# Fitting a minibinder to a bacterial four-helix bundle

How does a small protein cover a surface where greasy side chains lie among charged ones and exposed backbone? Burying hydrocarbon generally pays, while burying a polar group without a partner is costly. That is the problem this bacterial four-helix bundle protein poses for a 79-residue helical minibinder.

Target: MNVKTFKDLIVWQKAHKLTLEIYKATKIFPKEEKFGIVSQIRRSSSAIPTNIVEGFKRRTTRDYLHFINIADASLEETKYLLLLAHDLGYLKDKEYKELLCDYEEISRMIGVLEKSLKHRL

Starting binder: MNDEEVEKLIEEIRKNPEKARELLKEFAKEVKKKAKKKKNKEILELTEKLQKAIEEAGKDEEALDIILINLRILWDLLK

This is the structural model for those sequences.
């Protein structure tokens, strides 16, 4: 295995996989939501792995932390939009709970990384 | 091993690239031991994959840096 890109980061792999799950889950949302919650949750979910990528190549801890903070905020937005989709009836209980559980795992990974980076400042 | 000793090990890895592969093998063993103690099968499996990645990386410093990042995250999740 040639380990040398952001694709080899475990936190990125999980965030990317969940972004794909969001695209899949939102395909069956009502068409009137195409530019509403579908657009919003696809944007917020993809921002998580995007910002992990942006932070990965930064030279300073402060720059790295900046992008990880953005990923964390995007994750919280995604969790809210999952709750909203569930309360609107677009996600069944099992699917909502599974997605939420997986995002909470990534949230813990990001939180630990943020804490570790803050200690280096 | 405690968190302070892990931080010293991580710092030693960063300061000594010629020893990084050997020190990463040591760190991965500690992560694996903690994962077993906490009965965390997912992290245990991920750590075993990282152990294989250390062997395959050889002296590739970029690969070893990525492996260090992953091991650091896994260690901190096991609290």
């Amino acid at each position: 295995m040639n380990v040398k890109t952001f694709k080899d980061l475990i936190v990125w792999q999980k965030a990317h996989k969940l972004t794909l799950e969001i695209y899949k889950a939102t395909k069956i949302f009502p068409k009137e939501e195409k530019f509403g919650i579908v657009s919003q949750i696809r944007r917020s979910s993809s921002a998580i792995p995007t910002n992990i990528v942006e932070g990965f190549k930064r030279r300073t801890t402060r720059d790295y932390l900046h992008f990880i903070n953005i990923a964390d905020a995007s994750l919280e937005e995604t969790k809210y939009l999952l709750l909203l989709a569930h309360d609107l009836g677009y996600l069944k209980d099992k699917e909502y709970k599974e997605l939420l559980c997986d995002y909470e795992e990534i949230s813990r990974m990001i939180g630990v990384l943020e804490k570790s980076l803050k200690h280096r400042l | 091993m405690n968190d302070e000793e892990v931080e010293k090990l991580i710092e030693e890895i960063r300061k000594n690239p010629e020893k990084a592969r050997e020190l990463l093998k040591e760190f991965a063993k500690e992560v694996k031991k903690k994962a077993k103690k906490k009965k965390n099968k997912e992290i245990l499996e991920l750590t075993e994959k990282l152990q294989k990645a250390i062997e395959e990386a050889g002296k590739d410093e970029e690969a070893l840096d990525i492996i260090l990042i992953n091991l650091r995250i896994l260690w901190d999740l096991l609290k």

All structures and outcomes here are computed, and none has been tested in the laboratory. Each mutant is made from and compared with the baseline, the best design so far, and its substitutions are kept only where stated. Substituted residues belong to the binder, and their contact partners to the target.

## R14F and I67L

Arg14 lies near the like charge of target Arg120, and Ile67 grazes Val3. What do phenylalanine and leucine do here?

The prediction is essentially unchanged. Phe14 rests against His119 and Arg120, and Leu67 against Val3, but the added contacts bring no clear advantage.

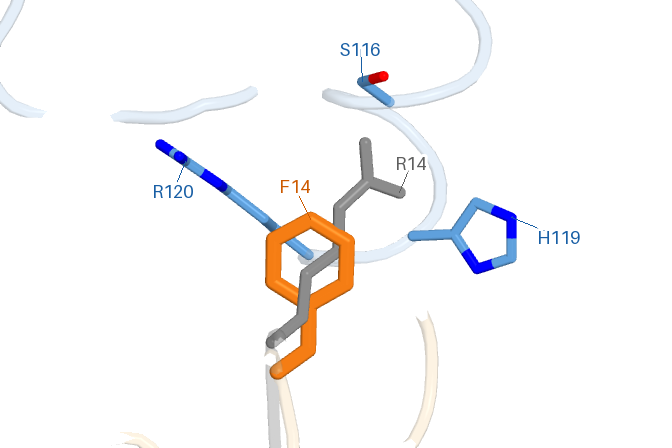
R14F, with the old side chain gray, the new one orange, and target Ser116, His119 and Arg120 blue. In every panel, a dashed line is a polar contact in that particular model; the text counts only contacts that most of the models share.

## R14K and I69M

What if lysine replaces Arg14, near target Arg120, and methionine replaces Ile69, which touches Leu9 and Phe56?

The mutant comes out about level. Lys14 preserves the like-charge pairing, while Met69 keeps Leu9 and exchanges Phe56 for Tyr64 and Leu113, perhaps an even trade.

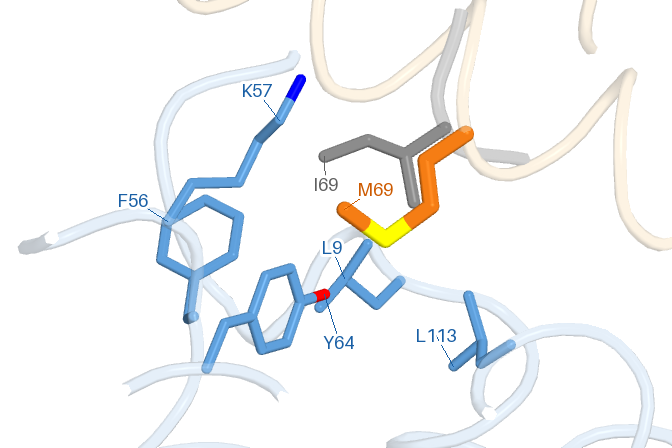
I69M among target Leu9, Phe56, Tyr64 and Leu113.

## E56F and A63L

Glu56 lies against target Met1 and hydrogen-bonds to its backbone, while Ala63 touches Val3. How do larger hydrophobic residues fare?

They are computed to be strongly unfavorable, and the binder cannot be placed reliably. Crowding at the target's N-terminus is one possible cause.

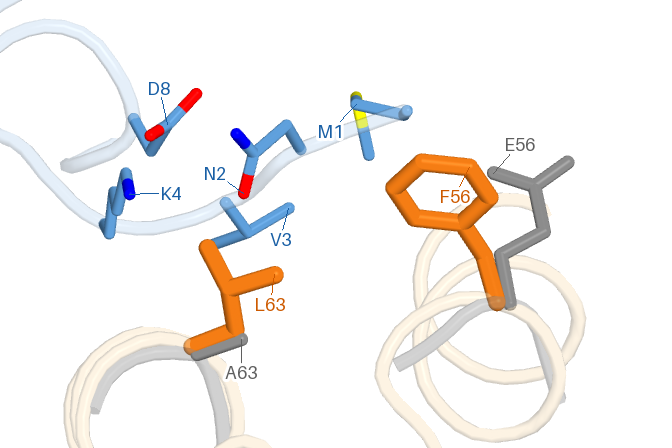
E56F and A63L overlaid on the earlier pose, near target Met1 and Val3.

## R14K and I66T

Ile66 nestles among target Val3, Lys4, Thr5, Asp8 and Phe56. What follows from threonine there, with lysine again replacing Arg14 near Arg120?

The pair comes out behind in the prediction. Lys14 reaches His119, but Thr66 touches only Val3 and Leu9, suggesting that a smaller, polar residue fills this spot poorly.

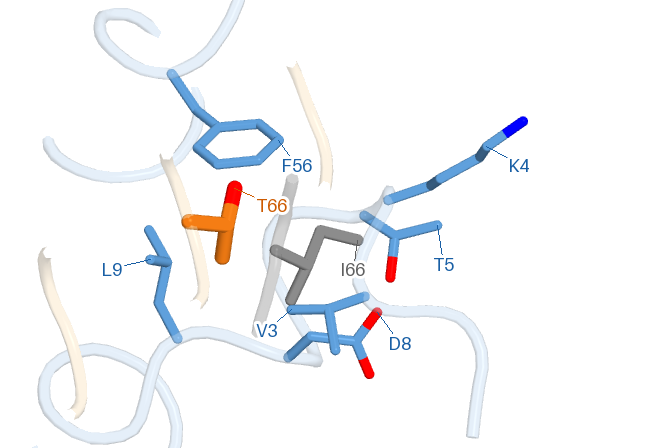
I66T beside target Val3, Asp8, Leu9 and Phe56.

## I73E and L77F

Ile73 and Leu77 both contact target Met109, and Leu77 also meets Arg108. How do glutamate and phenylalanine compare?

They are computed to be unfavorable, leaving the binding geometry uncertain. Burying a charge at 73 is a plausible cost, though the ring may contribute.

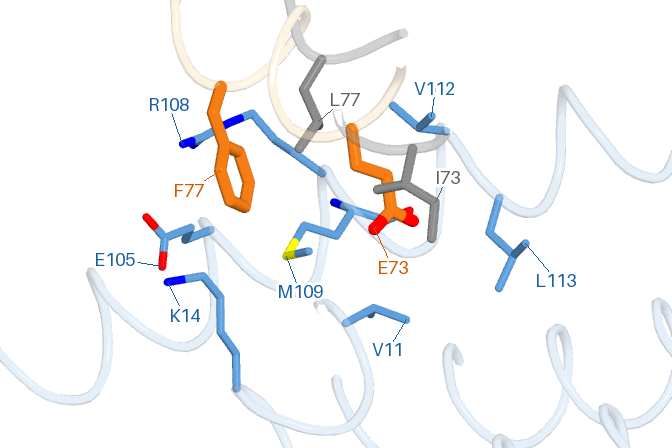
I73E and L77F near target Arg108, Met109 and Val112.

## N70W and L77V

□ □ □

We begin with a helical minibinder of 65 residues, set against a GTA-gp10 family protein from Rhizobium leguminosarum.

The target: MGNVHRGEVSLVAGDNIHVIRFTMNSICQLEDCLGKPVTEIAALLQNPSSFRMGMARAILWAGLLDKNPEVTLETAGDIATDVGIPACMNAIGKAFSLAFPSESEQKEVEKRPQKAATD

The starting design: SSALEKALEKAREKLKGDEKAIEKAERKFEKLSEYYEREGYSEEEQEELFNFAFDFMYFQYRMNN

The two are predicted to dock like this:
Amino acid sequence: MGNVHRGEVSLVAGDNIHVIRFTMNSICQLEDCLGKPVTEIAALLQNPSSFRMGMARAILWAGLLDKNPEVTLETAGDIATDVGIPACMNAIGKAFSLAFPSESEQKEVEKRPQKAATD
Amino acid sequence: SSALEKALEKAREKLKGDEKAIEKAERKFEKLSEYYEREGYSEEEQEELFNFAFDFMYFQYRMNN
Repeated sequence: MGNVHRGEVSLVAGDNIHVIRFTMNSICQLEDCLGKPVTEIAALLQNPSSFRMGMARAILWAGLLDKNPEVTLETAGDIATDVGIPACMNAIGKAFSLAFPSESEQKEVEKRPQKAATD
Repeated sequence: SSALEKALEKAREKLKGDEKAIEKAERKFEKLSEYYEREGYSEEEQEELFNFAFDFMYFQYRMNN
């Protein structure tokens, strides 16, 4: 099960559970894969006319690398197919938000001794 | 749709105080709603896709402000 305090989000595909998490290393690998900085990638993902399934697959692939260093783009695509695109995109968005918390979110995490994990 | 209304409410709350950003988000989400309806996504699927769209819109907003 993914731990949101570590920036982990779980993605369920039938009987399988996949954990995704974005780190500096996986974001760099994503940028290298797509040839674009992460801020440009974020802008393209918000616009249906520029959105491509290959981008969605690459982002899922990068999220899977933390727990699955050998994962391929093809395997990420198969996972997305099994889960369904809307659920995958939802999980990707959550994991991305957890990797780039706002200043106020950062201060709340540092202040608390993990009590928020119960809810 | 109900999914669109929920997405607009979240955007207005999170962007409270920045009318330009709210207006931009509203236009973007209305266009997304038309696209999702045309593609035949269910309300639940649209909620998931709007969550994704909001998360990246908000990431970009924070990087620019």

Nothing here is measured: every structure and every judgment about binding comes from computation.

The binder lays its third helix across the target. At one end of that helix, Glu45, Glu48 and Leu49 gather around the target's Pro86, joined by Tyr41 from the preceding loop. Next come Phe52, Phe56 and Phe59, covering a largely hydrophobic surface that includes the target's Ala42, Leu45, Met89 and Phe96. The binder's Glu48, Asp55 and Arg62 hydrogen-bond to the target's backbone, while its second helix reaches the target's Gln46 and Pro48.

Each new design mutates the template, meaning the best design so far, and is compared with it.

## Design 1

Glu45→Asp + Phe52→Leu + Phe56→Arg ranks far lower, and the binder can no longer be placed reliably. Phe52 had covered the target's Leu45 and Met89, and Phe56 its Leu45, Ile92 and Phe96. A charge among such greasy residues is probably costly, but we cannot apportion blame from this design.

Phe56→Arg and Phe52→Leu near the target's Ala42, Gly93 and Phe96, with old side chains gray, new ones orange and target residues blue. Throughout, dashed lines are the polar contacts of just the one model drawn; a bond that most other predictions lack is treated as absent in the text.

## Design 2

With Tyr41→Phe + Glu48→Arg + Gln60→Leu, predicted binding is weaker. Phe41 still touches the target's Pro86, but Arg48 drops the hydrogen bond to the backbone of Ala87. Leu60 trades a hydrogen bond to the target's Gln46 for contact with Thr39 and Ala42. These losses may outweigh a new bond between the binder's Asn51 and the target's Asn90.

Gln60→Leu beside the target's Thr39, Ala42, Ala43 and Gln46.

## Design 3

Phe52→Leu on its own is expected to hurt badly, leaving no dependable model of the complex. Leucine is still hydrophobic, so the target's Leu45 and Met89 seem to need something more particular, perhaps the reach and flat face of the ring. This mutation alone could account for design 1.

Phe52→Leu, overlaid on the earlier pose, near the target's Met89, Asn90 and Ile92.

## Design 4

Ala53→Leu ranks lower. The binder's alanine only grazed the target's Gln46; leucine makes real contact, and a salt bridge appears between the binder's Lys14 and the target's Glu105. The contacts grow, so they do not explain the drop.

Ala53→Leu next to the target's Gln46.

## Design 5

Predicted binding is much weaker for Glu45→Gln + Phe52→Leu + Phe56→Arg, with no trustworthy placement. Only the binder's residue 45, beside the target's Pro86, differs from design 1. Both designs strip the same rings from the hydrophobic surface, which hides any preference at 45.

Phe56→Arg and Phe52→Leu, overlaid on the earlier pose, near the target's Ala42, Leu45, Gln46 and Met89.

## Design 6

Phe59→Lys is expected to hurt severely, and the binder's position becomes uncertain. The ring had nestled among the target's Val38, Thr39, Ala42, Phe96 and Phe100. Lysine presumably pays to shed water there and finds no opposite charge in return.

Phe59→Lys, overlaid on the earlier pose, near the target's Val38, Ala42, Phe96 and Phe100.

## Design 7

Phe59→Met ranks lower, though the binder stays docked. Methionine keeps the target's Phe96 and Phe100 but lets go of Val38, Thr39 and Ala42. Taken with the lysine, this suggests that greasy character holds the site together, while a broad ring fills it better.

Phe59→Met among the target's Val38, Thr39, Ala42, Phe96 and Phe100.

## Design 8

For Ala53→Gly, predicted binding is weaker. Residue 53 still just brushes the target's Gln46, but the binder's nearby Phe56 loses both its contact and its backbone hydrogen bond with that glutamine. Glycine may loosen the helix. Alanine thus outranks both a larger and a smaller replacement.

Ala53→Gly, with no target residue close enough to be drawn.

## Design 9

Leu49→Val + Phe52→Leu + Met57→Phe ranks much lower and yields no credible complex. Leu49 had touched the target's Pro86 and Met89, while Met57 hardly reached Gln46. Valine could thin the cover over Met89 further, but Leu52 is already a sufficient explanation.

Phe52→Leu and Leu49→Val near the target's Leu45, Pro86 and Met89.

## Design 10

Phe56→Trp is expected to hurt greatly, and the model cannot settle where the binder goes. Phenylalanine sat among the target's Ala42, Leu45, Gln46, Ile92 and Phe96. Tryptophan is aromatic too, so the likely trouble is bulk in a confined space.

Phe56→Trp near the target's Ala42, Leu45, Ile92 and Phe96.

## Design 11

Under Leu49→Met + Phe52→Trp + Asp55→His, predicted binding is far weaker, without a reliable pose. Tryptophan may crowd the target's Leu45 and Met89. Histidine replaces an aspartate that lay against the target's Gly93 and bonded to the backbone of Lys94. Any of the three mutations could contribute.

□ □ □

__TASK INSTRUCTIONS__
Pull out the lines above in which the word "about" appears.

__TASK RESPONSE__
The mutant comes out about level. Lys14 preserves the like-charge pairing, while Met69 keeps Leu9 and exchanges Phe56 for Tyr64 and Leu113, perhaps an even trade.
Nothing here is measured: every structure and every judgment about binding comes from computation.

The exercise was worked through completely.